Exposé des motifs • ⏱️Lecture 3min.

Mesdames, Messieurs,

Depuis plusieurs décennies, la politique des États‑unis à l’égard de Cuba se caractérise par un régime de sanctions économiques, commerciales et financières particulièrement sévères, constituant de fait un blocus durable.

Le blocus, imposé par Washington au début des années 1960, devait initialement contraindre Cuba à renverser le régime communiste issu de la Révolution cubaine de 1959. Mis en place depuis 1962, il s’agit du plus long embargo commercial de l’époque contemporaine.

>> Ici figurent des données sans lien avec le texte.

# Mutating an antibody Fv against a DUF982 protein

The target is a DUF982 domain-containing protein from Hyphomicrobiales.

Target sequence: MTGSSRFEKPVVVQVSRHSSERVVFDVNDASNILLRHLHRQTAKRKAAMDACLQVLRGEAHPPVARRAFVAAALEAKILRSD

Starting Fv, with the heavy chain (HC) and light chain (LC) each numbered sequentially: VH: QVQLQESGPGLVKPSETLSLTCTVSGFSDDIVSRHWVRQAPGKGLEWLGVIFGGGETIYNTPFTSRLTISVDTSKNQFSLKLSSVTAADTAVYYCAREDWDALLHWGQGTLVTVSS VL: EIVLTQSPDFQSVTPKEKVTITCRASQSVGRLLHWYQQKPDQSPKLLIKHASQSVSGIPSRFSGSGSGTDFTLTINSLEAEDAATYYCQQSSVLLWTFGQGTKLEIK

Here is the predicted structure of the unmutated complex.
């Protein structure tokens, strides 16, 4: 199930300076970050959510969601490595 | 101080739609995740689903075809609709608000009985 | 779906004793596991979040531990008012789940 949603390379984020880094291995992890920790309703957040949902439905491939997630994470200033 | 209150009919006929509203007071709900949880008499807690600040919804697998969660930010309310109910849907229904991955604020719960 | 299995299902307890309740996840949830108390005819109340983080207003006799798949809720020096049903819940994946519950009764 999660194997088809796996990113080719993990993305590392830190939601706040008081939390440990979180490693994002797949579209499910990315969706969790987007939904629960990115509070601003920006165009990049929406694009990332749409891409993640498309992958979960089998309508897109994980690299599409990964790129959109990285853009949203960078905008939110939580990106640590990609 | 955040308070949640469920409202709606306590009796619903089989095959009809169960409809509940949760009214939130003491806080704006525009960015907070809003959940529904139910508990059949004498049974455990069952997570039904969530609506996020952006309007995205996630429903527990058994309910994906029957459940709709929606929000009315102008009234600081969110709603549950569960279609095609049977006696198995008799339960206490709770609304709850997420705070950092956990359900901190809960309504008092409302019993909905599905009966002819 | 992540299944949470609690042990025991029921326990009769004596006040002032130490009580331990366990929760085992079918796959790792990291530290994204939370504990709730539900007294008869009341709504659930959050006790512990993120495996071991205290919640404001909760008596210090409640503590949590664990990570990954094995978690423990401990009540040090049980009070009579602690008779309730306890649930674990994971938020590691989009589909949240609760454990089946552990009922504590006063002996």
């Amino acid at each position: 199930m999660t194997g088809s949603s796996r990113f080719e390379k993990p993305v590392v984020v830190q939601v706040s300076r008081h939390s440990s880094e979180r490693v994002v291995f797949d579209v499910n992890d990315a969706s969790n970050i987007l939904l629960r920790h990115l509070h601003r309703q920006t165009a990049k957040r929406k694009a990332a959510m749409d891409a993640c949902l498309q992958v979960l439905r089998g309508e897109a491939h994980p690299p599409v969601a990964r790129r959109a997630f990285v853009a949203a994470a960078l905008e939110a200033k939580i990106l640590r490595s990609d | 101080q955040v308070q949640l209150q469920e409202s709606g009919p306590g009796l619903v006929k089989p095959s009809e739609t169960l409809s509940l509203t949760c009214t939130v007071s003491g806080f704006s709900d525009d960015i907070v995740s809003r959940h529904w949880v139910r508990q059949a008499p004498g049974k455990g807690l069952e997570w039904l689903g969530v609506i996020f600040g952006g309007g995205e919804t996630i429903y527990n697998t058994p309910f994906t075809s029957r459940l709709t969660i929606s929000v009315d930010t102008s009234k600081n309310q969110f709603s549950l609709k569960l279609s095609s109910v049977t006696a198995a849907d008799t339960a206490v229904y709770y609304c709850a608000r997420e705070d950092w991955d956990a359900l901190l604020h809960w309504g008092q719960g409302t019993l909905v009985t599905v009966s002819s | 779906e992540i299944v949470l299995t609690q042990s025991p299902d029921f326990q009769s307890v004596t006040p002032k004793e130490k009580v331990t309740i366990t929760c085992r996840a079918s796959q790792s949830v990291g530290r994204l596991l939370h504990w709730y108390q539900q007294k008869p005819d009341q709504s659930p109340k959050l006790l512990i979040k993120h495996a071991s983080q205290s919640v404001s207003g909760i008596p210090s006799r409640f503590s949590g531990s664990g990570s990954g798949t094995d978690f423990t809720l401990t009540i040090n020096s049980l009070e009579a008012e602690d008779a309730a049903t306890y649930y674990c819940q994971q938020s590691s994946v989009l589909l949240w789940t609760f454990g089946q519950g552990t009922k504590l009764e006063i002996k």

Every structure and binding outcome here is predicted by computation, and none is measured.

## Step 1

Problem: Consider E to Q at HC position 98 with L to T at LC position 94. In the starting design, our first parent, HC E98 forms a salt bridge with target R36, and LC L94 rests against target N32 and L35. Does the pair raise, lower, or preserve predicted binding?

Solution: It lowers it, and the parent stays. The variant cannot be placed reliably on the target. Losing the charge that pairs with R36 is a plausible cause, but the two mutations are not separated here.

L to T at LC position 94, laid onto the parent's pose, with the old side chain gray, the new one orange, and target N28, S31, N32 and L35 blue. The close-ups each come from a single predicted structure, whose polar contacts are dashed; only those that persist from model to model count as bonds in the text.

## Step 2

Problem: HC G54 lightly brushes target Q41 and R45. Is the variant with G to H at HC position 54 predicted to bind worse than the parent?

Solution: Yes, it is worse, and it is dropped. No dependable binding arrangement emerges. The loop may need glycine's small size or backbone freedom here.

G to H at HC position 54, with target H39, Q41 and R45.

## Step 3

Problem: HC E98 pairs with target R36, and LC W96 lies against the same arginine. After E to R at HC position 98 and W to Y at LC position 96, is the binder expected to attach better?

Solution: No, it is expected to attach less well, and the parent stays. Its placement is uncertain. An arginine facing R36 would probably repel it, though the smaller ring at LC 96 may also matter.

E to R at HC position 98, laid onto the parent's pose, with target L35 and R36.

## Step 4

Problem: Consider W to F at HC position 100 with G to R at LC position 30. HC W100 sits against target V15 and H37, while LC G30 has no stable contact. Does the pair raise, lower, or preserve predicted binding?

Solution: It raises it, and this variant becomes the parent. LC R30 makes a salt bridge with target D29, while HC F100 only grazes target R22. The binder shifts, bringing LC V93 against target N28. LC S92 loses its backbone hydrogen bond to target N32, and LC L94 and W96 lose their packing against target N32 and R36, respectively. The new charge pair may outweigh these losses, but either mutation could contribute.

Cet embargo n’affecte pas seulement les relations entre Cuba et les États‑Unis puisque les lois Torricelli de 1992 et Helms‑Burton de 1996 étendent l’embargo contre Cuba à l’ensemble de la planète et limitent les possibilités d’investissements étrangers sur l’île.

Depuis 1992, l’Assemblée générale des Nations unies condamne chaque année ce blocus à une écrasante majorité, considérant qu’il constitue une violation du droit international et un obstacle au développement économique et social de Cuba. Le ministre cubain des affaires étrangères, Bruno Rodríguez Parrilla, a même chiffré à plus de 170 milliards de dollars les pertes accumulées par son pays en plus de six décennies d’embargo. Aux pertes économiques s’ajoutent les dommages émotionnels, souffrances et privations infligés aux familles cubaines, qu’il est impossible de quantifier.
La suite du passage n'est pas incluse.